You can choose goodness, truth and love without believing the God of Abraham is real.
I know you’ll disagree.
Sure, you can choose some degree of goodness, truth and love, but will that be the complete truth, fullness of love and absolute goodness?
How would you know if you make yourself the final arbiter of all three?
At the same time, how would you know anything at all about goodness, truth or love without having some capacity to recognize them? Where does that capacity derive? Is it merely made up by you or do goodness, truth and love exist objectively? If objectively, then from what source? Fullness of truth, goodness and love – AKA, the Subsistent Act of Being Itself? the Actus Purus or Ipsum Esse Subsistens of Aquinas? I AM WHO AM? The God of Abraham?
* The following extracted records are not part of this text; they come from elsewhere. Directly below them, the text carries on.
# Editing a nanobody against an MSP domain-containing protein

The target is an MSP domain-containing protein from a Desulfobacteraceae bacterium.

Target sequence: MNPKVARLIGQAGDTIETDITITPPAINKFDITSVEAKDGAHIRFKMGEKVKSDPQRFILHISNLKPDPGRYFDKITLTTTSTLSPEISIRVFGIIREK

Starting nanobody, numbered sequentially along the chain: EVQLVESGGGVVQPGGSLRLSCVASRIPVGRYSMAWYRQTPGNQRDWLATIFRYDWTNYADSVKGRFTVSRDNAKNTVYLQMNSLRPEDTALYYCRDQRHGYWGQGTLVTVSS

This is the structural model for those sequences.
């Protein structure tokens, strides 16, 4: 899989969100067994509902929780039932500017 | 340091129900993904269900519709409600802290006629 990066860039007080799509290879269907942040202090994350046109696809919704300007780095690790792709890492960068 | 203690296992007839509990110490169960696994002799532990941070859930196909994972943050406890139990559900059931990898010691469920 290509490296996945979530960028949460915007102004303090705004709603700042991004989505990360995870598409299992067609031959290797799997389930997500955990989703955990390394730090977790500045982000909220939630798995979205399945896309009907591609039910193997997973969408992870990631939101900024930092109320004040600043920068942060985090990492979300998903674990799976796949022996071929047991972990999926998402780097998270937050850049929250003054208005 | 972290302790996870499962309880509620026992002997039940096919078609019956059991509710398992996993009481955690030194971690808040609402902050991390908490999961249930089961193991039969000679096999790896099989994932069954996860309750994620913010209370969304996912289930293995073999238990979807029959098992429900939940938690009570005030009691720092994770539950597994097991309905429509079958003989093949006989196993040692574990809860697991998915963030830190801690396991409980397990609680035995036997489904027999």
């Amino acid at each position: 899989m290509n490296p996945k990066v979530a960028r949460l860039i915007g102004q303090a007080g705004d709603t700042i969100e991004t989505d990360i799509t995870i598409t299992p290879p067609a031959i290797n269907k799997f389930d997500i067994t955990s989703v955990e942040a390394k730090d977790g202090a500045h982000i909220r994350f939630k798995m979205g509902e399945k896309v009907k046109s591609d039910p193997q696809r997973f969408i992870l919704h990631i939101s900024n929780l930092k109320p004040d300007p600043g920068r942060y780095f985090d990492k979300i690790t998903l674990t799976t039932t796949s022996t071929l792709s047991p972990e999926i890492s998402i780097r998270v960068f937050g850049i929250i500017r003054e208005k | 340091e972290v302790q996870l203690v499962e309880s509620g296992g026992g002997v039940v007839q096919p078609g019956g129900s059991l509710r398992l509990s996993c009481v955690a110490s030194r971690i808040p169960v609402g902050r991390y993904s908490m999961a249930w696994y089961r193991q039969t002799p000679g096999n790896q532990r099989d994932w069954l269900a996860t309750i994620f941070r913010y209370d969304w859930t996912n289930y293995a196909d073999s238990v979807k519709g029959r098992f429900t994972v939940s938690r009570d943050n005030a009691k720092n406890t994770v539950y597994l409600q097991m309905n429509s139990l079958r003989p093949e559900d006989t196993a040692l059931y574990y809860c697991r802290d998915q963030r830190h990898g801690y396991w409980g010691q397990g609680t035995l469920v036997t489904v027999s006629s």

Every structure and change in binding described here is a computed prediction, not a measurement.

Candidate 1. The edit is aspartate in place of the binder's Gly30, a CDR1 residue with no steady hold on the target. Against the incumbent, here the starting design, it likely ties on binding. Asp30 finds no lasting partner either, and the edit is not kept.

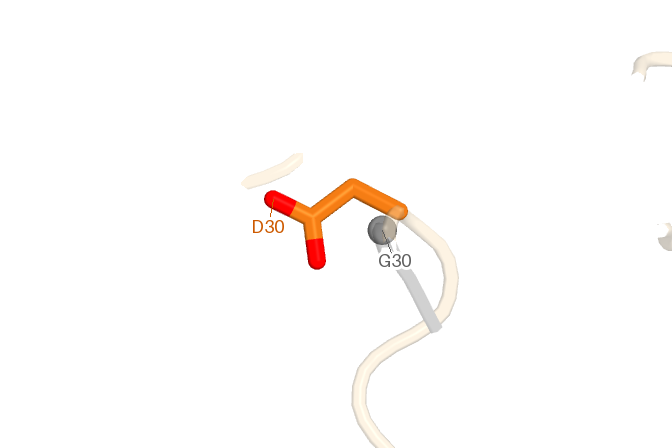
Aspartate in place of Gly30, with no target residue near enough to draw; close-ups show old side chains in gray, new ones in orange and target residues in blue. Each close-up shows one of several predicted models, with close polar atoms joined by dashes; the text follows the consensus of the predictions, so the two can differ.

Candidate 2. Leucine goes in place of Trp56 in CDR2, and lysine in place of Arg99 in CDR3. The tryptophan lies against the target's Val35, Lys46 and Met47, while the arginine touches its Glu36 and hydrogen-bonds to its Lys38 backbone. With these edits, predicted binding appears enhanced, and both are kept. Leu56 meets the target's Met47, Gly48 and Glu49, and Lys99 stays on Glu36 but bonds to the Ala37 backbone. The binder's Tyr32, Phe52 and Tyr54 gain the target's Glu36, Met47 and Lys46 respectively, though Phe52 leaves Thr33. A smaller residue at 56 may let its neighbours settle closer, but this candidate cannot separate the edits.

Whether or not I believe the God of Abraham is real is less important than what it is I believe the God of Abraham to be.
There are, by the way, some very interesting connections between the place where Abraham was compelled to sacrifice his only begotten son, Isaac, and where Jesus the only begotten Son of the Father was, in fact, sacrificed. They are one and the same place – Mt. Moriah, the Site of the Temple Mount in Jerusalem. Were you aware of that?
Were you also aware that when Isaac asked his father Abraham about the sacrificial altar they had prepared, Abraham answered that God himself would provide the lamb? And yet, it was a ram – and NOT a lamb – that appeared in the thicket and which they sacrificed, leaving open to fulfillment Abraham’s wards that God himself would provide the lamb.
Did you also know that the lambs prepared for sacrifice at the Temple in Jerusalem at Passover were splayed on tiny crosses of wood, very like the manner in which Jesus, the lamb of God, was prepared for sacrifice?
Dismissible coincidences? Perhaps.
But how many of these dismissible coincidences add up to being no longer dismissible?
Is there a point at which they can no longer be dismissed?